Anyway, my plan (covered me and DH pre-DD, and then added DD when she was born in June) had a $3,800 deductible and a $5,700 out of pocket max (assuming all of the expenses were in-network, which they were). After hitting the deductible, we paid 20% of normal expenses and 10% of maternity until the out of pocket was met. We never hit the out of pocket max that year. Obviously we did hit the deductible (I mean the epidural alone cost $6k, but I was in the 10% portion of the plan by that point, and it was the best $600 I ever spent). So we paid for most of the pregnancy (including the anatomy scan), the delivery (went into labor on my own, vaginal delivery with epidural), my follow up appointments, and DD's doctor appointments for the first 6 months without hitting the out of pocket max.

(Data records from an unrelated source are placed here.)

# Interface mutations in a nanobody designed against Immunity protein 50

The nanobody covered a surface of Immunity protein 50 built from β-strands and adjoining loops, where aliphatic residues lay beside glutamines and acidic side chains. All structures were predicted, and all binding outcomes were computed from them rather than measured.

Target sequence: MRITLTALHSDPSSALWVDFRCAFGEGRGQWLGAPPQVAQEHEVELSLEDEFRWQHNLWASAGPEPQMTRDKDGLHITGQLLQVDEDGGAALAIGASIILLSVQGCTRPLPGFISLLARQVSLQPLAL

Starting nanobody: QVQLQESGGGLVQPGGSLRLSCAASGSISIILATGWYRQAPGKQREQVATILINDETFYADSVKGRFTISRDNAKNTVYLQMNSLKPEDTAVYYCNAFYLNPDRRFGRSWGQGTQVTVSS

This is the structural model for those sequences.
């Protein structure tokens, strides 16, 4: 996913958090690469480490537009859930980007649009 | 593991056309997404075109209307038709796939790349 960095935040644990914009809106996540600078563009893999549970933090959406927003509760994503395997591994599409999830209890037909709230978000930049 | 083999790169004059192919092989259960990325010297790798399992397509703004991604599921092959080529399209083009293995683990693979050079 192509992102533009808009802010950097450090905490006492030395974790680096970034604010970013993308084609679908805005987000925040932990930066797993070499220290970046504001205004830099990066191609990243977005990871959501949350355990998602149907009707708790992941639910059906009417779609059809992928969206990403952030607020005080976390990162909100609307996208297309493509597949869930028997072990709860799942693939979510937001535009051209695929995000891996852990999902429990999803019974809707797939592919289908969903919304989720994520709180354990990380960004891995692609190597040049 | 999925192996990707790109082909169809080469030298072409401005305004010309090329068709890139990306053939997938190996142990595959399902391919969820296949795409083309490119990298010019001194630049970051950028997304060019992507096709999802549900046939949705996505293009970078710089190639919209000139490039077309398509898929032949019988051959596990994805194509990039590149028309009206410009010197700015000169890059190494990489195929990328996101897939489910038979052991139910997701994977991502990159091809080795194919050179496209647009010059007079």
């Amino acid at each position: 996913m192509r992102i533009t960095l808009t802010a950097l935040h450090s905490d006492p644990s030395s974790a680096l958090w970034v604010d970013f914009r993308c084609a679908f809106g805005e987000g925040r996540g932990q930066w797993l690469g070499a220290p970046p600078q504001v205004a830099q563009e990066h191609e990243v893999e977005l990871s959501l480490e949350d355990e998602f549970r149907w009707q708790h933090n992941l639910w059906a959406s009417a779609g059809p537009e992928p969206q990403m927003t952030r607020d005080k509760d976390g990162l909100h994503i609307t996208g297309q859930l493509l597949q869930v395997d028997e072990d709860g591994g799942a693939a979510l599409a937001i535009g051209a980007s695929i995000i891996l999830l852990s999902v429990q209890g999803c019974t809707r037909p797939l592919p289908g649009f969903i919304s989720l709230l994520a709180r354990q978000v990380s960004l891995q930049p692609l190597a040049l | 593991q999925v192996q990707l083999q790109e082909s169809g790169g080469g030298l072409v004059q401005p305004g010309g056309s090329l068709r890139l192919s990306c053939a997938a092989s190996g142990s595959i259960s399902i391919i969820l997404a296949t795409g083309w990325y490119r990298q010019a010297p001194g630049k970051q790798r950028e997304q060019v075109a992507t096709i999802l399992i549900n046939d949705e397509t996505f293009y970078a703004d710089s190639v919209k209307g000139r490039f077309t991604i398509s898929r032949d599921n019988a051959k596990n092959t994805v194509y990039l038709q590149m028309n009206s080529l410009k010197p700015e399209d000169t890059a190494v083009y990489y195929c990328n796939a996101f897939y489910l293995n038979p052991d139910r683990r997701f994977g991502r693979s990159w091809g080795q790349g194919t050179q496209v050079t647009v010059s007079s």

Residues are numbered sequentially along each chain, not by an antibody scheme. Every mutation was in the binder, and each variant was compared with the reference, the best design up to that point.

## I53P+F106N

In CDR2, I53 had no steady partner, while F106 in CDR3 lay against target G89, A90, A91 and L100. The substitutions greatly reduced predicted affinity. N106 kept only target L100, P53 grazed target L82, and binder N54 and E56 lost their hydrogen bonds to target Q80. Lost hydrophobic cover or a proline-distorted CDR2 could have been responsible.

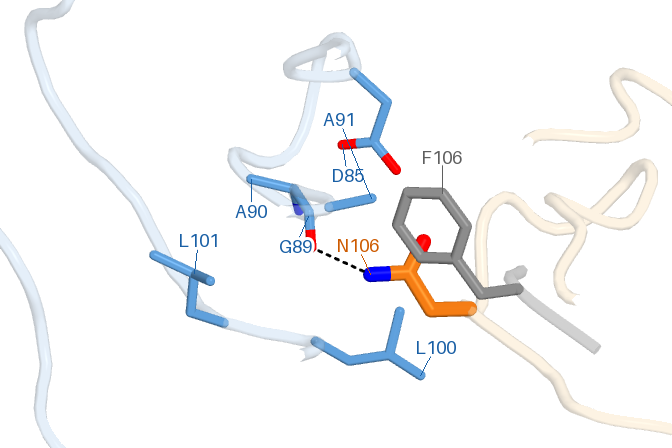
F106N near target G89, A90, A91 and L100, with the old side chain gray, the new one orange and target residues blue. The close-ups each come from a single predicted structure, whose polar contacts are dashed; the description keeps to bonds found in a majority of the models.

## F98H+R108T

DH wasn't at the doctor much that year, it was mostly me and DD. We had more than the out of pocket max in our HSA so that covered everything. I'm now due in June again. I assume we'll have roughly the same situation this time, though DH might have to have some knee surgery, so I expect we'll actually hit the max next year. Of course, if I need a C-section or to be induced, or this baby comes early and requires extra testing, etc, that cost could be higher, but you can't really plan for that. we rolled a lot of HSA balance forward this year because we didn't have many expenses, so at least we'll be able to cover costs with money we've already saved.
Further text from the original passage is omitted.